▶ _What is required_: From the data below, set down exactly the lines between the one holding "The starting binder" and the one holding "Structure prediction before", inclusive, and no others.

▶ _Data extracts_:
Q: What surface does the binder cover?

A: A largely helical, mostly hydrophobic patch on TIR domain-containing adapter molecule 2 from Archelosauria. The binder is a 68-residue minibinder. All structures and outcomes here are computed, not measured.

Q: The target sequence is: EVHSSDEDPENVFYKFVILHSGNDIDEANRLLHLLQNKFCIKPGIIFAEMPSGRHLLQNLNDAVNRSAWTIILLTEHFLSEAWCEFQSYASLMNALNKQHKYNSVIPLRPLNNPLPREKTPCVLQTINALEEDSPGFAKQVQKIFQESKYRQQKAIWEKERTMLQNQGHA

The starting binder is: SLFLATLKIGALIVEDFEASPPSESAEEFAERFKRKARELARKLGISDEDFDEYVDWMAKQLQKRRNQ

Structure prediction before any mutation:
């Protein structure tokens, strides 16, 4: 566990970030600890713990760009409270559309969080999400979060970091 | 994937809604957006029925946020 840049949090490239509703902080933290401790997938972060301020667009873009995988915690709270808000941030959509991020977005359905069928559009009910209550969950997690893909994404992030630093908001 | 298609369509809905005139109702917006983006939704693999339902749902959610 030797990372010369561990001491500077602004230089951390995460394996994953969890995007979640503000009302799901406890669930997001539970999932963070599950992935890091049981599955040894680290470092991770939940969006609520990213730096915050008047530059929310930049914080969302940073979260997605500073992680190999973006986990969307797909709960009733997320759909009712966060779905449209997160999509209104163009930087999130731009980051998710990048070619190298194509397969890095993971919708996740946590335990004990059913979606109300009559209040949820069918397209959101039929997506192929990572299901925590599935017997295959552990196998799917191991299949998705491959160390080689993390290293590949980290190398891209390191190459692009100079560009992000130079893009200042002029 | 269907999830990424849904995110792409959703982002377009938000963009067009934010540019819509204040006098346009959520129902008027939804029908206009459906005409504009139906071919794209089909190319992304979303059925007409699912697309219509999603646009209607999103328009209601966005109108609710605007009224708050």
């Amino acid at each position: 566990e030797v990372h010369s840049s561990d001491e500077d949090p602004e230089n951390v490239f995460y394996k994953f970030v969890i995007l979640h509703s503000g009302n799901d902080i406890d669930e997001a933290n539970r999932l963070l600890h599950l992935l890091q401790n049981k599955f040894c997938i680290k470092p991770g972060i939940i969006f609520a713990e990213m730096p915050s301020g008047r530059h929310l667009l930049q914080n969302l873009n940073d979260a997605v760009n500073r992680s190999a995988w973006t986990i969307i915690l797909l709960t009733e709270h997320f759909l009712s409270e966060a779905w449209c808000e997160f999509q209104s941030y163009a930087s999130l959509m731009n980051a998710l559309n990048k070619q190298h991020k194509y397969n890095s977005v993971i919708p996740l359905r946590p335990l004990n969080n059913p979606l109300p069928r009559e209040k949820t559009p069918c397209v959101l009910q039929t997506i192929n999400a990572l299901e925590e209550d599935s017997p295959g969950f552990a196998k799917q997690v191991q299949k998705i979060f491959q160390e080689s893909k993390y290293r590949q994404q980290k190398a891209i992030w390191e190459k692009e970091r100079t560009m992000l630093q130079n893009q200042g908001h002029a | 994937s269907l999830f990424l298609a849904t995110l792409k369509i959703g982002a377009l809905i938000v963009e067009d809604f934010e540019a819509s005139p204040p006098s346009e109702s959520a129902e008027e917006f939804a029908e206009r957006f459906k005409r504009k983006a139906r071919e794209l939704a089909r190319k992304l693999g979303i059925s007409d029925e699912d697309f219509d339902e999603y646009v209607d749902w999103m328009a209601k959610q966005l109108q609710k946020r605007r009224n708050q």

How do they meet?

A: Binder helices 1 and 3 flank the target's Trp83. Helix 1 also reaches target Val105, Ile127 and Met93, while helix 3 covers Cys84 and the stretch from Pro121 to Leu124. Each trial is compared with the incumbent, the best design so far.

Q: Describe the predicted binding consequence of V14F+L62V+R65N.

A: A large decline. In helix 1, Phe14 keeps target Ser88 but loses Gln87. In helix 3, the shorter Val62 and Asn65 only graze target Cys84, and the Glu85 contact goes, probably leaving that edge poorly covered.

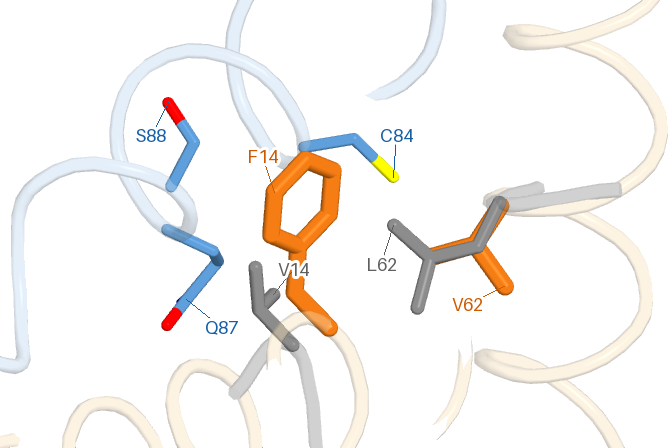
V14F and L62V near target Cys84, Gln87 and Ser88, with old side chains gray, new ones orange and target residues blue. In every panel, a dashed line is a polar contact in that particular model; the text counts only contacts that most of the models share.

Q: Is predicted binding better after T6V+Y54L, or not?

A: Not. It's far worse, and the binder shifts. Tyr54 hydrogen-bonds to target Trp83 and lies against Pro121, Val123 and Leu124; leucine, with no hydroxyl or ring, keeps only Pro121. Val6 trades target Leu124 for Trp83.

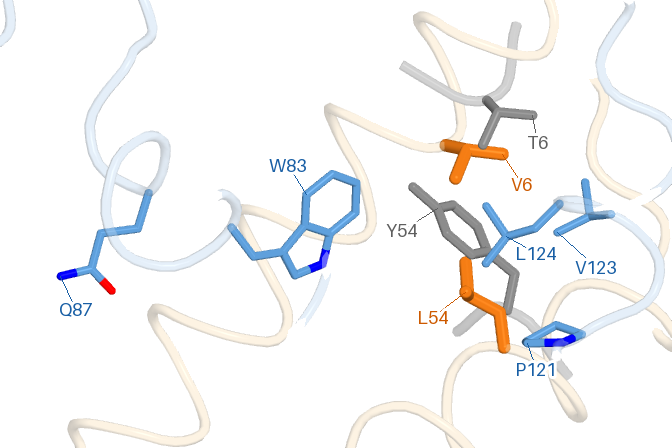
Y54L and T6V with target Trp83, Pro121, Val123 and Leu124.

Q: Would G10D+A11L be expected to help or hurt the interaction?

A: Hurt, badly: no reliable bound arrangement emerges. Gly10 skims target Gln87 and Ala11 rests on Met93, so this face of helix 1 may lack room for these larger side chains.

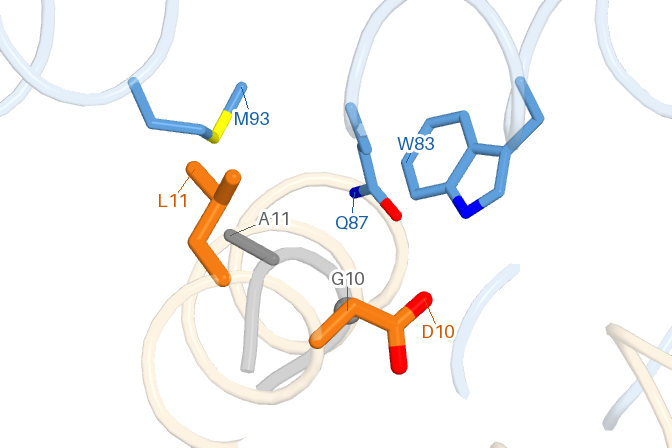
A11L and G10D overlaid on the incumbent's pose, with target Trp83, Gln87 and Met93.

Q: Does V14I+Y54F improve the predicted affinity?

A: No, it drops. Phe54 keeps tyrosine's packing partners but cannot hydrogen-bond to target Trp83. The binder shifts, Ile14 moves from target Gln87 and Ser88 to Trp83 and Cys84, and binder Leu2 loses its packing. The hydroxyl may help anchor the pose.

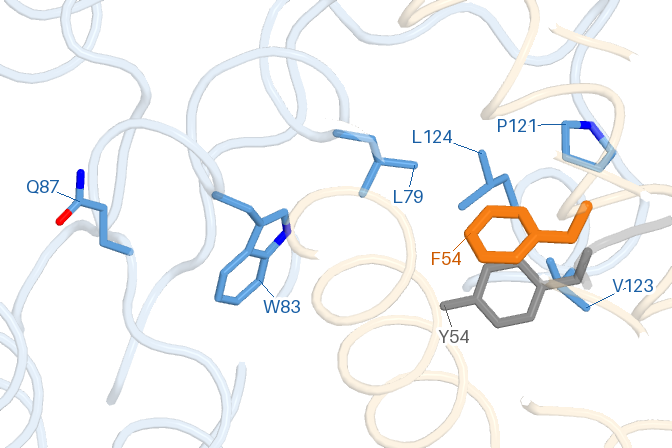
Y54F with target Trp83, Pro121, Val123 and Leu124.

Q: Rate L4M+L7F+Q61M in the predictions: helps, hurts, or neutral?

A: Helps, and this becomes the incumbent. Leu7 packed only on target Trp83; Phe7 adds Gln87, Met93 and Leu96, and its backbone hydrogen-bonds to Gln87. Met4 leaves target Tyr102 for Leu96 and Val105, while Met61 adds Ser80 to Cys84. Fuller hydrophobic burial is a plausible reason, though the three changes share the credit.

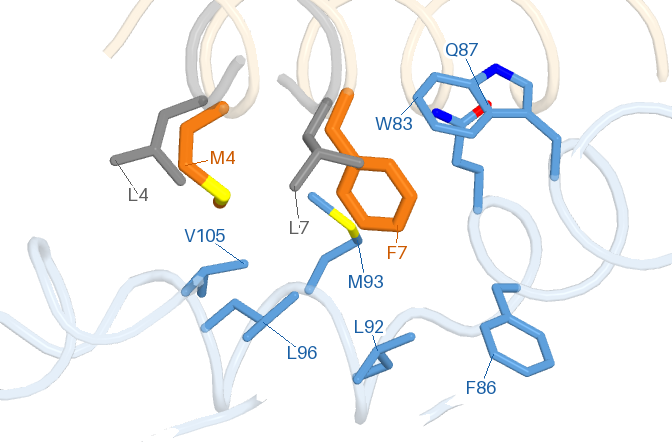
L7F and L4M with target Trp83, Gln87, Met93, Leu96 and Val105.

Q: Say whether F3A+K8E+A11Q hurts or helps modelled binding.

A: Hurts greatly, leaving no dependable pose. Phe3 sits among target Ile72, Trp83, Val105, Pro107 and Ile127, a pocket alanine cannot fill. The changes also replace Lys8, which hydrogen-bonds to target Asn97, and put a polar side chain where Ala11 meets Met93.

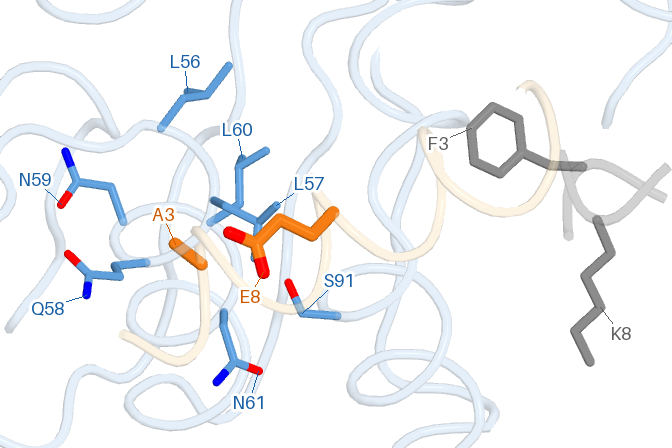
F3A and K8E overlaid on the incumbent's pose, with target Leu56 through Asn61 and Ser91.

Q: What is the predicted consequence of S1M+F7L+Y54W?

▶ _Exercise result_:
The starting binder is: SLFLATLKIGALIVEDFEASPPSESAEEFAERFKRKARELARKLGISDEDFDEYVDWMAKQLQKRRNQ

Structure prediction before any mutation:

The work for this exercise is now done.